**Problem description**:
Output every entry below word for word, without its pictures.

**Records for this exercise**:
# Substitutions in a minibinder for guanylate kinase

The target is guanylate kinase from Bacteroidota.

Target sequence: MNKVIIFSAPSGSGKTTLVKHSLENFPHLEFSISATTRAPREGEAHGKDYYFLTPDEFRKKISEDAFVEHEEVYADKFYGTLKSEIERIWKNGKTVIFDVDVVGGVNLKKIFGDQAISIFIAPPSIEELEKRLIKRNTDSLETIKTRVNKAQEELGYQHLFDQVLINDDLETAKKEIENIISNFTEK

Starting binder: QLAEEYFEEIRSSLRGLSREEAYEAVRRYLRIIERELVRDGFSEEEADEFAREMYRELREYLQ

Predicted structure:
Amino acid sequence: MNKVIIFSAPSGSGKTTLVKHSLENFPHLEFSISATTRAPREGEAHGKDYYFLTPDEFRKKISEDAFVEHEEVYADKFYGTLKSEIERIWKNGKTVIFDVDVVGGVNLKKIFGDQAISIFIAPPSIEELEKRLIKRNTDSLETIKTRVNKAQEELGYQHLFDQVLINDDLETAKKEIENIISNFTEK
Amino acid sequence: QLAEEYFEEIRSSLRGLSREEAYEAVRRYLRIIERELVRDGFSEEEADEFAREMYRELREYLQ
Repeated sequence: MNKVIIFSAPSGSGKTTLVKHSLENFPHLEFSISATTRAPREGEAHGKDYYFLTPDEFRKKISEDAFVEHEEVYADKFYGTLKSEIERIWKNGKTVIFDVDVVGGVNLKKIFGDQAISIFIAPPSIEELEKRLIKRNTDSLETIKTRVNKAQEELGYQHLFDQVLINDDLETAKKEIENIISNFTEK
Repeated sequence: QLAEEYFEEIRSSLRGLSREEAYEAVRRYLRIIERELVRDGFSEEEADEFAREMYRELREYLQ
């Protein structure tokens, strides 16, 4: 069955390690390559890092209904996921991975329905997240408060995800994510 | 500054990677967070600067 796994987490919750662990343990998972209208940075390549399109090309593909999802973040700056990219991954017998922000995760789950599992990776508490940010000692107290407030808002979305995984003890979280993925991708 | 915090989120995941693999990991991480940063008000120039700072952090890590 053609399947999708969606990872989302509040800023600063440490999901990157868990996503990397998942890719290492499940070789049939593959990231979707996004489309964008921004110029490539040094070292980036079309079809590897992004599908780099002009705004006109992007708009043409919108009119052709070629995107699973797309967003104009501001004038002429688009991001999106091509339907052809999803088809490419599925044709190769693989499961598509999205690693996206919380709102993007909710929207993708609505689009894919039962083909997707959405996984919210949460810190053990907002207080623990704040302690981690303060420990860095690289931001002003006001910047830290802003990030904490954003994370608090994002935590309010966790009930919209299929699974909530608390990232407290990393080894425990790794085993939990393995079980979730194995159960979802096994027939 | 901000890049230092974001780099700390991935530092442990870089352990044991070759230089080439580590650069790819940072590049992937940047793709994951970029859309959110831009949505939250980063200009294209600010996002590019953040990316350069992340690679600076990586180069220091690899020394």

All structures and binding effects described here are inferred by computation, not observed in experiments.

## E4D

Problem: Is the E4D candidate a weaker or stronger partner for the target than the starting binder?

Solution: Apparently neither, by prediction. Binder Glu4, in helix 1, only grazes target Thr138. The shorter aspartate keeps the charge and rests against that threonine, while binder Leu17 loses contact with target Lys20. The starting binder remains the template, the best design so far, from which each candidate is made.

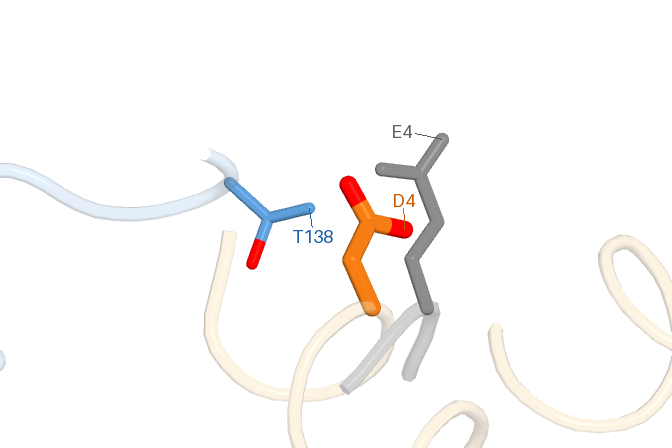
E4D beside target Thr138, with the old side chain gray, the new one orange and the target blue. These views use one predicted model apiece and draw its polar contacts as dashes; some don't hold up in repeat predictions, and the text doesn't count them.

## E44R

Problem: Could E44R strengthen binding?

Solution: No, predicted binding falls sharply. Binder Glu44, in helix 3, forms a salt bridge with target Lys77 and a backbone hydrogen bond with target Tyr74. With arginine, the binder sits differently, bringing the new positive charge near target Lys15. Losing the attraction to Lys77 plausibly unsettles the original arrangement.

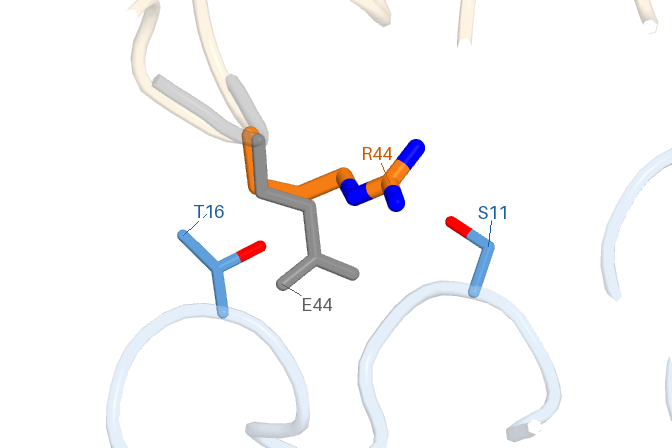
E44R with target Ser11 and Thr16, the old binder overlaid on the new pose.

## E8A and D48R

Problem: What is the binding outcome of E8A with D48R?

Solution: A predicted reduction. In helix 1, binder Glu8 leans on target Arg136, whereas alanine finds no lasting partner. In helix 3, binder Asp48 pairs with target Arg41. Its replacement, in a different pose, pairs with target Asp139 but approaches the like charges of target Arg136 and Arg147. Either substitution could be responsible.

**Result**:
# Substitutions in a minibinder for guanylate kinase

The target is guanylate kinase from Bacteroidota.

Target sequence: MNKVIIFSAPSGSGKTTLVKHSLENFPHLEFSISATTRAPREGEAHGKDYYFLTPDEFRKKISEDAFVEHEEVYADKFYGTLKSEIERIWKNGKTVIFDVDVVGGVNLKKIFGDQAISIFIAPPSIEELEKRLIKRNTDSLETIKTRVNKAQEELGYQHLFDQVLINDDLETAKKEIENIISNFTEK

Starting binder: QLAEEYFEEIRSSLRGLSREEAYEAVRRYLRIIERELVRDGFSEEEADEFAREMYRELREYLQ

Predicted structure:
Amino acid sequence: MNKVIIFSAPSGSGKTTLVKHSLENFPHLEFSISATTRAPREGEAHGKDYYFLTPDEFRKKISEDAFVEHEEVYADKFYGTLKSEIERIWKNGKTVIFDVDVVGGVNLKKIFGDQAISIFIAPPSIEELEKRLIKRNTDSLETIKTRVNKAQEELGYQHLFDQVLINDDLETAKKEIENIISNFTEK
Amino acid sequence: QLAEEYFEEIRSSLRGLSREEAYEAVRRYLRIIERELVRDGFSEEEADEFAREMYRELREYLQ
Repeated sequence: MNKVIIFSAPSGSGKTTLVKHSLENFPHLEFSISATTRAPREGEAHGKDYYFLTPDEFRKKISEDAFVEHEEVYADKFYGTLKSEIERIWKNGKTVIFDVDVVGGVNLKKIFGDQAISIFIAPPSIEELEKRLIKRNTDSLETIKTRVNKAQEELGYQHLFDQVLINDDLETAKKEIENIISNFTEK
Repeated sequence: QLAEEYFEEIRSSLRGLSREEAYEAVRRYLRIIERELVRDGFSEEEADEFAREMYRELREYLQ
């Protein structure tokens, strides 16, 4: 069955390690390559890092209904996921991975329905997240408060995800994510 | 500054990677967070600067 796994987490919750662990343990998972209208940075390549399109090309593909999802973040700056990219991954017998922000995760789950599992990776508490940010000692107290407030808002979305995984003890979280993925991708 | 915090989120995941693999990991991480940063008000120039700072952090890590 053609399947999708969606990872989302509040800023600063440490999901990157868990996503990397998942890719290492499940070789049939593959990231979707996004489309964008921004110029490539040094070292980036079309079809590897992004599908780099002009705004006109992007708009043409919108009119052709070629995107699973797309967003104009501001004038002429688009991001999106091509339907052809999803088809490419599925044709190769693989499961598509999205690693996206919380709102993007909710929207993708609505689009894919039962083909997707959405996984919210949460810190053990907002207080623990704040302690981690303060420990860095690289931001002003006001910047830290802003990030904490954003994370608090994002935590309010966790009930919209299929699974909530608390990232407290990393080894425990790794085993939990393995079980979730194995159960979802096994027939 | 901000890049230092974001780099700390991935530092442990870089352990044991070759230089080439580590650069790819940072590049992937940047793709994951970029859309959110831009949505939250980063200009294209600010996002590019953040990316350069992340690679600076990586180069220091690899020394």

All structures and binding effects described here are inferred by computation, not observed in experiments.

## E4D

Problem: Is the E4D candidate a weaker or stronger partner for the target than the starting binder?

Solution: Apparently neither, by prediction. Binder Glu4, in helix 1, only grazes target Thr138. The shorter aspartate keeps the charge and rests against that threonine, while binder Leu17 loses contact with target Lys20. The starting binder remains the template, the best design so far, from which each candidate is made.

E4D beside target Thr138, with the old side chain gray, the new one orange and the target blue. These views use one predicted model apiece and draw its polar contacts as dashes; some don't hold up in repeat predictions, and the text doesn't count them.

## E44R

Problem: Could E44R strengthen binding?

Solution: No, predicted binding falls sharply. Binder Glu44, in helix 3, forms a salt bridge with target Lys77 and a backbone hydrogen bond with target Tyr74. With arginine, the binder sits differently, bringing the new positive charge near target Lys15. Losing the attraction to Lys77 plausibly unsettles the original arrangement.

E44R with target Ser11 and Thr16, the old binder overlaid on the new pose.

## E8A and D48R

Problem: What is the binding outcome of E8A with D48R?

Solution: A predicted reduction. In helix 1, binder Glu8 leans on target Arg136, whereas alanine finds no lasting partner. In helix 3, binder Asp48 pairs with target Arg41. Its replacement, in a different pose, pairs with target Asp139 but approaches the like charges of target Arg136 and Arg147. Either substitution could be responsible.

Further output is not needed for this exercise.